#1. They May Have Originated Around The Great Lakes
This is uncertain, but an oral tradition says the Kootenai Tribe lived in the Great Lakes region in the current state of Michigan. There has not been any evidence that suggests this occurred.
Most likely, the Kootenai people originated in the prairies but were driven from their land by the Blackfoot tribe and disease. This migration would take them across the Rocky Mountains and into their current land.
This would explain why the Kootenai language is an isolate language that the other Plateau Indian tribes did not speak.
#2. The Tribes Were Divided Between Upper and Lower Kootenai
The Kootenai tribe was recognized as Upper and Lower Kootenai, with each of them sharing many traditions but with some unique differences.
There are seven bands of Kootenai People, with five bands living in Canada, one in Montana, and one in Idaho.
They all speak the same language with slang differences, and they live on a similar diet. In Canada, there are more Elk, while in Montana and Idaho, there are more deer. Another difference in their diet is the rivers that are located in the Lower Kootenai region, which allows the tribe to eat more fish and ducks.
#3. First Europeans To Make Contact Were The Jesuits
The first Europeans to make contact with the Kootenai tribe were the Jesuit Missionaries of French origin. At the time of the contact, the French did not have much influence in the New World, but places such as Quebec still had an impact.
Jesuit missionaries began to make contact and wanted to convert the natives to the Catholic faith.
During this time period, the Hudson Bay Company also sought to convert natives to Christianity but deployed a different tactic. They used converted Native Americans from the Iroquois Confederacy to interact with many of the Plateau Indian Tribes, which included the Kootenai.
The interactions with other natives were more influential than the interactions with the Jesuits.
#4. Some Kootenai Are Still On Their Original Homeland
The Lower Kootenai were the tribes that had contact with the United States government during the 19th century. These tribes are located in Idaho and Montana.
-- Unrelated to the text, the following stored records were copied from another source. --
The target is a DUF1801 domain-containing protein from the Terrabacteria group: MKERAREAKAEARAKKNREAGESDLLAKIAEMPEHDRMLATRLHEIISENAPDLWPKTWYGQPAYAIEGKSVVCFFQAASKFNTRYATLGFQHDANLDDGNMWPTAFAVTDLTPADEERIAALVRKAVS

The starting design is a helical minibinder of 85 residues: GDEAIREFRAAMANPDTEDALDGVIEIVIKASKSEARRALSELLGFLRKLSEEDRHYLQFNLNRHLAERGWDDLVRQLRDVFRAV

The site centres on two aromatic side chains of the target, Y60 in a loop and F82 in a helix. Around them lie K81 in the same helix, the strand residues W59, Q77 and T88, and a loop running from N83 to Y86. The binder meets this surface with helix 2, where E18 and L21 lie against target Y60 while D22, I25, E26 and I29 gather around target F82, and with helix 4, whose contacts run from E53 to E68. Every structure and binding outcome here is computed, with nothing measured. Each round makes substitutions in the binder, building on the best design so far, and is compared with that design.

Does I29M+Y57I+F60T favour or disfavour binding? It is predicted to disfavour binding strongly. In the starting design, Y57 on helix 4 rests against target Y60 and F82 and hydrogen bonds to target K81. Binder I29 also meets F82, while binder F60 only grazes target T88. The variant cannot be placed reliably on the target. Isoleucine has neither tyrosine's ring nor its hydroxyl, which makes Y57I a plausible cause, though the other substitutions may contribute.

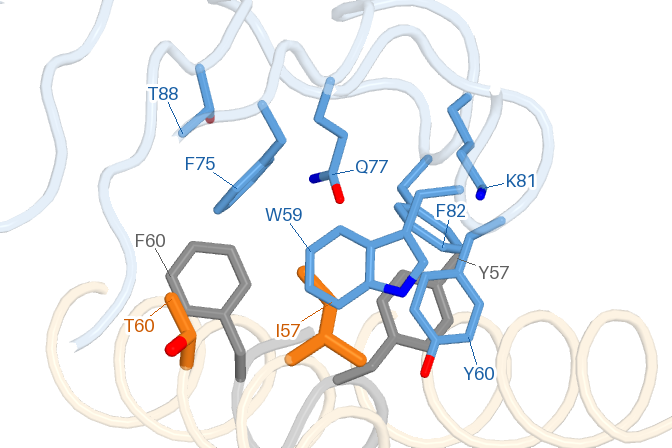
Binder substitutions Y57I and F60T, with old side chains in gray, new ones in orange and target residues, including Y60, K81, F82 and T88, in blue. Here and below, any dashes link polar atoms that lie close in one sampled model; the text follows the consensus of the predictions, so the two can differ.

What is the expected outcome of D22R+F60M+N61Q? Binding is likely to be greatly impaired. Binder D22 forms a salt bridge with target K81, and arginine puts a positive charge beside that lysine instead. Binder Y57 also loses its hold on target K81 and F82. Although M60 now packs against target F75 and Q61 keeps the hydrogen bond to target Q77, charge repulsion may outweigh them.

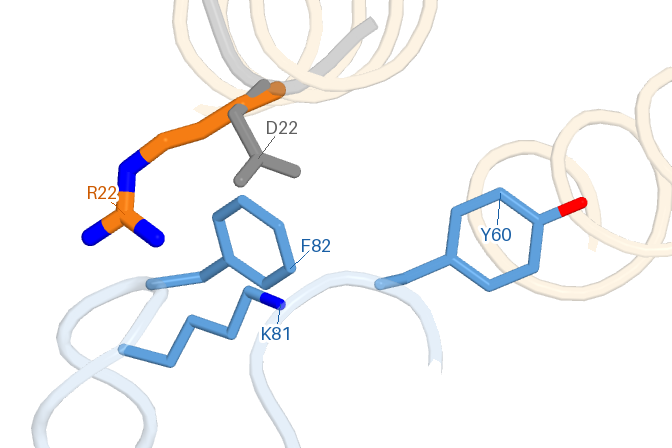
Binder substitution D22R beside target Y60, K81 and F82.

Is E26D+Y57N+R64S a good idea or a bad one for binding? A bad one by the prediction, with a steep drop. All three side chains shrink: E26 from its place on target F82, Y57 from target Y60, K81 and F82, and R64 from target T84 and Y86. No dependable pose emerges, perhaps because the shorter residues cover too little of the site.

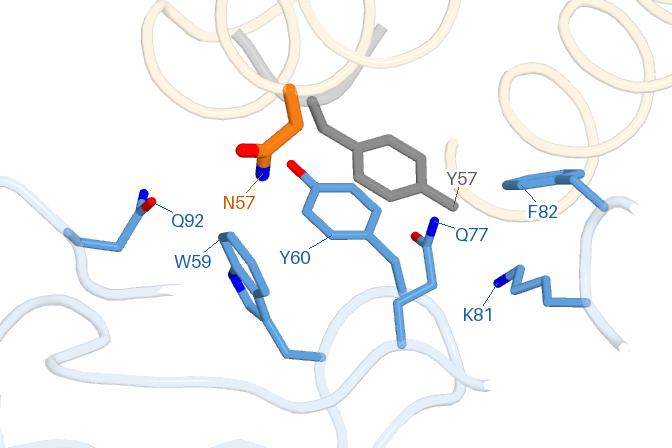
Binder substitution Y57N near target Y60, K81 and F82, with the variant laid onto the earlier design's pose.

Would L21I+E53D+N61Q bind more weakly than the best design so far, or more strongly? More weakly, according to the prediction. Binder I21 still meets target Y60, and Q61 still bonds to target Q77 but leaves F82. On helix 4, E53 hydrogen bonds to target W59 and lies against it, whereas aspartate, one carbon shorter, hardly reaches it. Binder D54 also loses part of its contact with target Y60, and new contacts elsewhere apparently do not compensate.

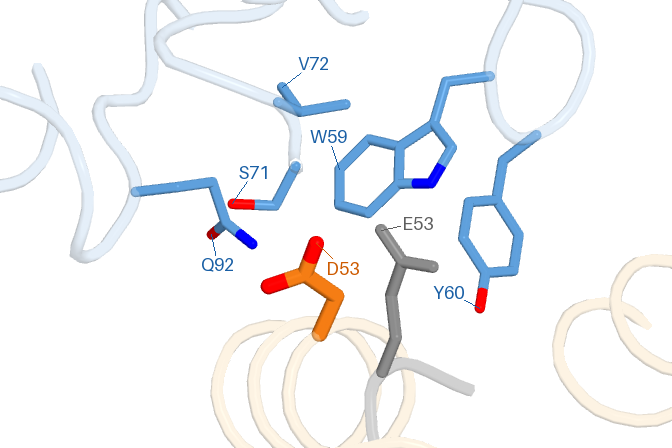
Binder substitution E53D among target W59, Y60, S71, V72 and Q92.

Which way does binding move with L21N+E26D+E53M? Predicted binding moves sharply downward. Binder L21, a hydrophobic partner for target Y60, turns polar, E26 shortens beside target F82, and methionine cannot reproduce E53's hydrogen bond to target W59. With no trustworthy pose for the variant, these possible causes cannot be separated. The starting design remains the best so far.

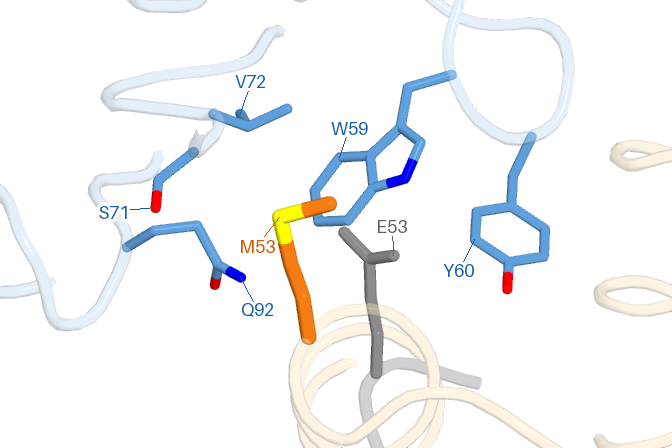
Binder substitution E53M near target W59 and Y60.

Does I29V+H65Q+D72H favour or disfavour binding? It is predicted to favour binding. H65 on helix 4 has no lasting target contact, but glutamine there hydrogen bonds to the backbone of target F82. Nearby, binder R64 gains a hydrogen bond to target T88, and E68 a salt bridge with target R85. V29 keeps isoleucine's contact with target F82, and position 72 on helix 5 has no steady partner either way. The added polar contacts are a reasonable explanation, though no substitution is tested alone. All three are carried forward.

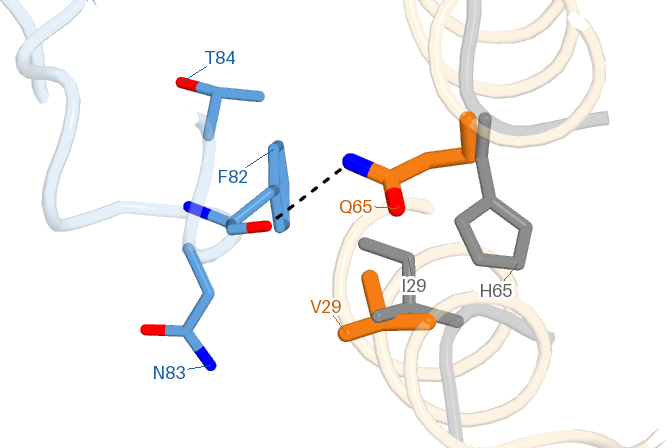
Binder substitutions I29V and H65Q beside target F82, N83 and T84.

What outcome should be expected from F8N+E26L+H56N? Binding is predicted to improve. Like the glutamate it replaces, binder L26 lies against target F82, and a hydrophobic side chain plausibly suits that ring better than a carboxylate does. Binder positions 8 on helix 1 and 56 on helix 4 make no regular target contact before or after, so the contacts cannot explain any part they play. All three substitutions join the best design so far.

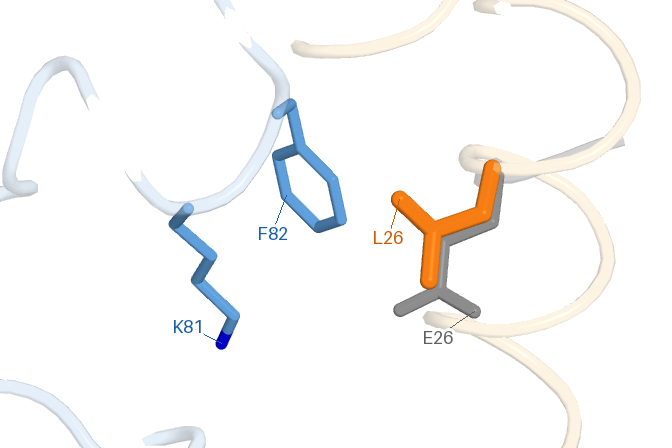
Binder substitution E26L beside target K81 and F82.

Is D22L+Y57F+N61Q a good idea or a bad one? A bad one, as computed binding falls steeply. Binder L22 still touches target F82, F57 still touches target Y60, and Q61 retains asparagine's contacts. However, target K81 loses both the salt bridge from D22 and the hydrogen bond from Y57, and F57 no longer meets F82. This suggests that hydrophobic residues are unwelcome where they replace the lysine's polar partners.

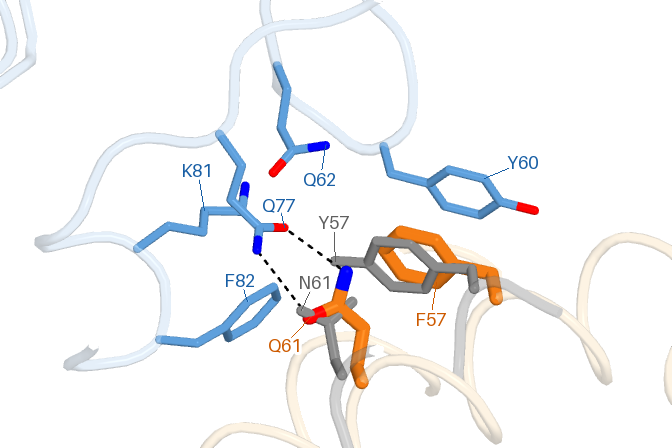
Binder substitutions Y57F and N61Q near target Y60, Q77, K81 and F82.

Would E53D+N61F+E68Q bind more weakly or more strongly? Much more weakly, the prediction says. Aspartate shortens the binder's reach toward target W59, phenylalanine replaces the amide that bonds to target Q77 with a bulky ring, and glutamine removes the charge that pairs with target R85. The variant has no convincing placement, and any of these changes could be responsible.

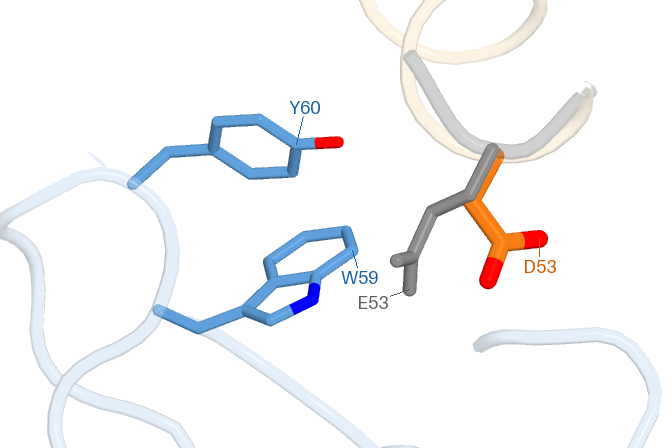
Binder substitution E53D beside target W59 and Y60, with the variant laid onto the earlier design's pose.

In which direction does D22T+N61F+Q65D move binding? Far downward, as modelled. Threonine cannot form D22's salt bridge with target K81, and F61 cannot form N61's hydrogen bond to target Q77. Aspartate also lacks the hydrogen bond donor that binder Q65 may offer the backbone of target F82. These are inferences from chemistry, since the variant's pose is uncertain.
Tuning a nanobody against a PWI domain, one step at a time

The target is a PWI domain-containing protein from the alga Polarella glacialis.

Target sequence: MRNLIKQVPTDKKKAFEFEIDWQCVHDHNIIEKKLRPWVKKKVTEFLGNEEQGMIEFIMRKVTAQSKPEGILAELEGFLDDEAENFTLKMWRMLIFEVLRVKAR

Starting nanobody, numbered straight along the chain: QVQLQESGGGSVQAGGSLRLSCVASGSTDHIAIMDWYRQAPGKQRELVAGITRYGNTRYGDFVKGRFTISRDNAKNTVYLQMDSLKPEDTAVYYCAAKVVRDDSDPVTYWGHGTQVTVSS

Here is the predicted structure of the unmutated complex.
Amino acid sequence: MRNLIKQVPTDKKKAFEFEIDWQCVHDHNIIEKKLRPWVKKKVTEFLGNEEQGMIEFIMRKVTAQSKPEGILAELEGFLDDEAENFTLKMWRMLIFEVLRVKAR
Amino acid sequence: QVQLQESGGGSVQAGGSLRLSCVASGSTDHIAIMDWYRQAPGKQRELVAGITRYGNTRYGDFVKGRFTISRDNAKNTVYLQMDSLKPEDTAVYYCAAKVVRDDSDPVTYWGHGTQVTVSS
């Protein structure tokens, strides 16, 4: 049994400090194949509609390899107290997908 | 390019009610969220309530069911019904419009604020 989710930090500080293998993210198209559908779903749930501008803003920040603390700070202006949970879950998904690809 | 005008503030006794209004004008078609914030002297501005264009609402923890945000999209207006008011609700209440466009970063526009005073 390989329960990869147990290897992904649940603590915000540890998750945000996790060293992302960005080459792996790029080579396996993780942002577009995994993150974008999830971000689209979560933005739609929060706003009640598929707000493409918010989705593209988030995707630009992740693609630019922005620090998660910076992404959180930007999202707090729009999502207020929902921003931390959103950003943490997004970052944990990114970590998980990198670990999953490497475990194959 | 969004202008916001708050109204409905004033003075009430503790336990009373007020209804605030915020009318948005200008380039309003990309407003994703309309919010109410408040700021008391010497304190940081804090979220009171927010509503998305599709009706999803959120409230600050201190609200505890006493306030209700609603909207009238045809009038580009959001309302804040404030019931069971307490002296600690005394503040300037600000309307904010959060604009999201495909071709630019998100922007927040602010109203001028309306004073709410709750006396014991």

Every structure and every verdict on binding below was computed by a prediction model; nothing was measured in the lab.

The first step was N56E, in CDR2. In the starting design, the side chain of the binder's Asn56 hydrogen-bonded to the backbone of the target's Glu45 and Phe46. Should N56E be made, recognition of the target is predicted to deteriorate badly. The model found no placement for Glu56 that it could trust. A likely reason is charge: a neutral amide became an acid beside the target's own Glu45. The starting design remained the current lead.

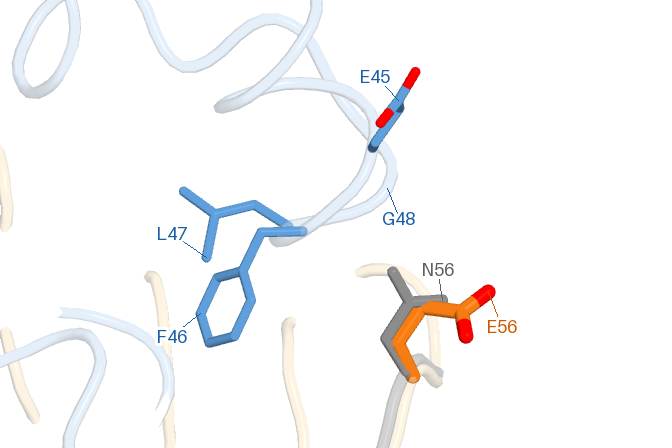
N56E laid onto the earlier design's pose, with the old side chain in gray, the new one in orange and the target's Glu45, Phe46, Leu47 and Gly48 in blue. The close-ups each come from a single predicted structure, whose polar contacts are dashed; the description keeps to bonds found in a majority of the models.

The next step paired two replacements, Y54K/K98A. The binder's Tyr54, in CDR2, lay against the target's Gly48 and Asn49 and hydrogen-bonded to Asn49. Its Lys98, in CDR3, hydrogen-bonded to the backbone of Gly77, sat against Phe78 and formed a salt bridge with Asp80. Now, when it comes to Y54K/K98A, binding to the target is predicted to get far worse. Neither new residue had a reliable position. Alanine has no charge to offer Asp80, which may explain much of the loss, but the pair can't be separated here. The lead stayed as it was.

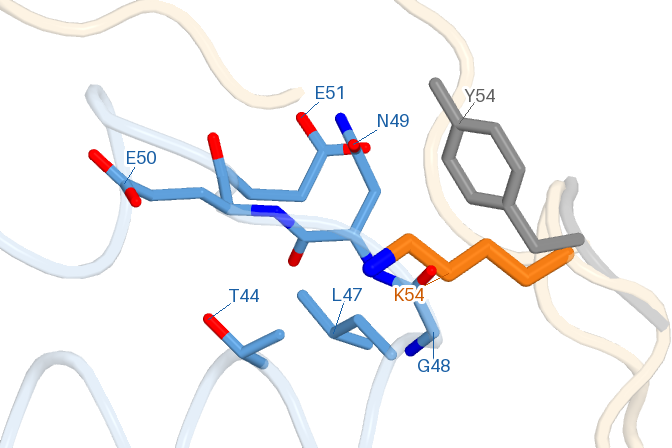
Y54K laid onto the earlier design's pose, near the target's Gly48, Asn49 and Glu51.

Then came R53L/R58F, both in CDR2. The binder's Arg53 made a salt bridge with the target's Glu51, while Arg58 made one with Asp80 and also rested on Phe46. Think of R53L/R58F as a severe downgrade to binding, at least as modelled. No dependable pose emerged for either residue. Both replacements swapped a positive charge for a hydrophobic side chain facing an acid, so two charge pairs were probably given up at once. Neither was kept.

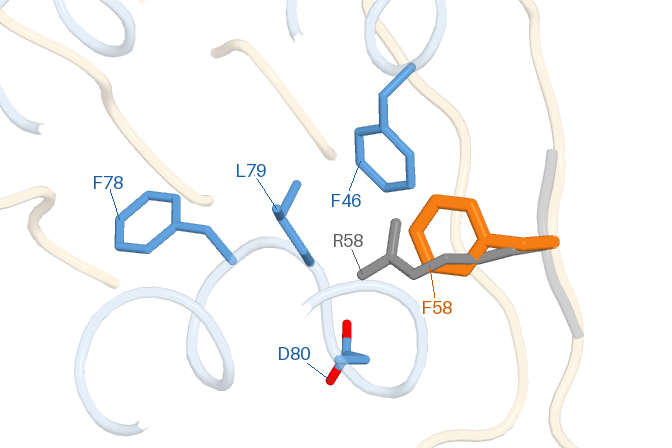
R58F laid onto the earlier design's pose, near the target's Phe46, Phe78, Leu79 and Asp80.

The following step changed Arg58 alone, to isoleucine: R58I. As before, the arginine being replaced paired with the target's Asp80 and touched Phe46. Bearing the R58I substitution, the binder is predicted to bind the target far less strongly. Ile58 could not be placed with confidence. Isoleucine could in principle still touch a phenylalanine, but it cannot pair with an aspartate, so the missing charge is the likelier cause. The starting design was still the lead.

The Kootenai of Montana were eventually moved to a reservation where they shared the land with multiple tribes.
The Kootenai of Idaho, despite many hardships and setbacks, have maintained their land and still live in Bonner's Ferry, Idaho.
The Upper Kootenai, located in British Columbia, is considered a First Nation.
#5. The Kootenai Declared War In 1974
In 1974, the Kootenai Tribe of Idaho believed their situation to be so dire they declared war on the United States. They would be the last Native American tribe to declare war on the United States.
The United States was seen as one of the dominant World Powers despite being engaged in a Cold War with Russia. The declaration of war may seem misguided, but the Kootenai did not plan to have an armed conflict with the United States but rather negotiate a better situation.
Chief Gary Aiken Jr. said this in an interview with ICT News:
A lot of the locals were scared and upset. A lot of tribal members sent their families away because they were afraid for their well-being. We had a lot of support from the American Indian Movement. Russell Means came over with some of his group. But it ended well. President Ford deeded us our 12.5 acres at the Mission where we stayed. That’s where we started. We got our recognition and were able to get the land base, which allowed us to get more services. It was a turning point for our tribe.” The tribe now owns about 2,500 acres.